Windows系のOSは、登場から長い月日が経ったことで、機能的にはもはやそれほど不満のないレベルにまで発達してきている。またパソコンの能力も、ユーザの要望を実現させるに足るだけの強力さを備えるようになった。だが、機能が増えた結果、利用したい機能がすぐに呼び出せなかったり、呼び出し方がわからなかったりして、結果としてその機能が利用できない、ということが多くなってきた。
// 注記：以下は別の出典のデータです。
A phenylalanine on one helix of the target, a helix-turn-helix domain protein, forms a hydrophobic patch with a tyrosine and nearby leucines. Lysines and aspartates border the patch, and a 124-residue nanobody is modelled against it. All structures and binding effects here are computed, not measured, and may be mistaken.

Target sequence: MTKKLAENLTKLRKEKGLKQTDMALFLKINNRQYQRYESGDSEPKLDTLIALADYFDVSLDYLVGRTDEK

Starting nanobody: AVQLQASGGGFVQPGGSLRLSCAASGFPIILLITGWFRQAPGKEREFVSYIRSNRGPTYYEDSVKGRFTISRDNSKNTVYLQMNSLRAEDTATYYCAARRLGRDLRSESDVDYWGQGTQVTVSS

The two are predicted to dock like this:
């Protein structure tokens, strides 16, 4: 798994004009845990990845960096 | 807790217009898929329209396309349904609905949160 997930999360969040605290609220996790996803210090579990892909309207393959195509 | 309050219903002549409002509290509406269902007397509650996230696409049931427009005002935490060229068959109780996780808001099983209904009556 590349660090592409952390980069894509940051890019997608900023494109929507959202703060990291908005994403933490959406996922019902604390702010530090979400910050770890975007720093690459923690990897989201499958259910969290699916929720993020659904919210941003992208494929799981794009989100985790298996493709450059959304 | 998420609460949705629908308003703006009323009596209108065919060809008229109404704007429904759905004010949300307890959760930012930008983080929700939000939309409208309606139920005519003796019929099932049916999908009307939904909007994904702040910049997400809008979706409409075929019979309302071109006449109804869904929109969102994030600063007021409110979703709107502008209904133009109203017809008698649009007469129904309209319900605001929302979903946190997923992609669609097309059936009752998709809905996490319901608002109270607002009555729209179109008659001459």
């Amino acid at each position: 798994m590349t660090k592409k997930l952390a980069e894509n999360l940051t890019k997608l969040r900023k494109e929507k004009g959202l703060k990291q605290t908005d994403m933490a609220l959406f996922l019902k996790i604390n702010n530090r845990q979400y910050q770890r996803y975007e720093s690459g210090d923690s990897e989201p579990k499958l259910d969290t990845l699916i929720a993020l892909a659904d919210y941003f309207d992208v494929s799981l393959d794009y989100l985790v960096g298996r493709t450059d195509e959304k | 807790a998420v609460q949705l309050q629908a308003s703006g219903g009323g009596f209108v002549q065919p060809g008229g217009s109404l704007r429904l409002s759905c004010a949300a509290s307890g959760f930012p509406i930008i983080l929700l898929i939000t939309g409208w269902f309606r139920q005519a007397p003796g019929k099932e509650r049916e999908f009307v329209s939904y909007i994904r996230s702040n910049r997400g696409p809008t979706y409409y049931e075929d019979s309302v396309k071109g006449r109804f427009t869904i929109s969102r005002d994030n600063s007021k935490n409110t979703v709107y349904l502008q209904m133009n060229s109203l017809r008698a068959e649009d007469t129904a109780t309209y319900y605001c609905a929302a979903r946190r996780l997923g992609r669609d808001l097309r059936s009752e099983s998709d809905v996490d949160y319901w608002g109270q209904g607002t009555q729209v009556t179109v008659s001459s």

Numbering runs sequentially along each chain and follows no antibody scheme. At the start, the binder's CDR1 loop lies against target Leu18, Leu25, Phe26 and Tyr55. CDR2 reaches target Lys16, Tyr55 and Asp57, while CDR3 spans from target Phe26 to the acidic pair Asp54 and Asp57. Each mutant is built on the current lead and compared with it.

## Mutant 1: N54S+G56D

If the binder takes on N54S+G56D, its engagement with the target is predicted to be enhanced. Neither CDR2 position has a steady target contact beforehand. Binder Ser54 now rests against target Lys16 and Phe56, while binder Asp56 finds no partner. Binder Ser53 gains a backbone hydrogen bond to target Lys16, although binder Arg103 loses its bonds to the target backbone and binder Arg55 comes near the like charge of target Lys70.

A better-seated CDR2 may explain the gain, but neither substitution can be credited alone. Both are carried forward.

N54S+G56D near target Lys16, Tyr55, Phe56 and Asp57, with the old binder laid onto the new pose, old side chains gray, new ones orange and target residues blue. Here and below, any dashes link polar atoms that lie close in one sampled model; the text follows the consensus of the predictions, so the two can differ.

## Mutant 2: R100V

呼び出せない機能は、ないのと同じ。実は、Windows XPでの新機能は、すでにWindows MEやWindows 2000でも何らかの形で利用できるようになっているものが少なくない。ただ、それらをより使いやすい形で体系的に実装しているのがWindows XPなのだ。以下にそれらの機能のうちの一部を紹介しよう。
高い信頼性を持つカーネル
Windows 95/98系のカーネルに対して、Windows NT/2000系列の流れを汲むWindows XPのカーネルは、段違いに高い信頼性を発揮する。特にタスク間のメモリ保護機能や大容量のメモリを管理する機能は、Windows 95/98系から乗り換えるユーザにとっては、大きな魅力となるだろう。
システムファイルの保護
アプリケーションをインストールするたびに、システムの動作に必要な共有ライブラリ(DLL)が置き換えられてしまい、既存のアプリケーションが動作しなくなってしまう──いわゆるDLLのバージョン問題は、これまでのWindowsシステムでは悩みの種だった。こうした問題はWindows MeやWindows 2000では、すでにある程度の対策が施されており、重要なDLLの置き換えに対してチェック機能が働くようになっていたが、こうした機能はもちろんWindows XPでも利用でき、しかもより信頼性が高められた。Windows XPでは、こうした機能は個々のハードウェアを駆動するドライバレベルにまで拡張され、例えば新しいハードウェア用のドライバをインストールしたことが原因でシステムが起動できなくなってしまったような場合、自動的に古いドライバに戻す「デバイスドライバのロールバック」機能が利用できるようになっている。また、システムの根幹に関わるような重要な設定については、システム復元機能によって、簡単にシステム変更前の状態に戻すことができる。
起動の高速化
これまでのWindowsシリーズに共通した欠点として、パソコンの電源を入れてから利用できるようになるまでの「起動時間」が遅い、ということがあった。特に、多くの機能をサポートするWindows 2000では、その起動時間はバカにならないものであった。Windows XPでは、Windows 2000よりもさらに多くの機能をサポートしながら、Windows 98を上回るほど高速にシステムを起動することができる。特に、最新のパソコンでサポートされる「クイック起動」BIOSとの組み合わせにおいて、起動時間の短縮は劇的だ。これまでは順番に初期化されてきた数々のハードウェアが、並行して初期化されるようになり、システムが利用できるようになるまでイライラしながら待つことがなくなった。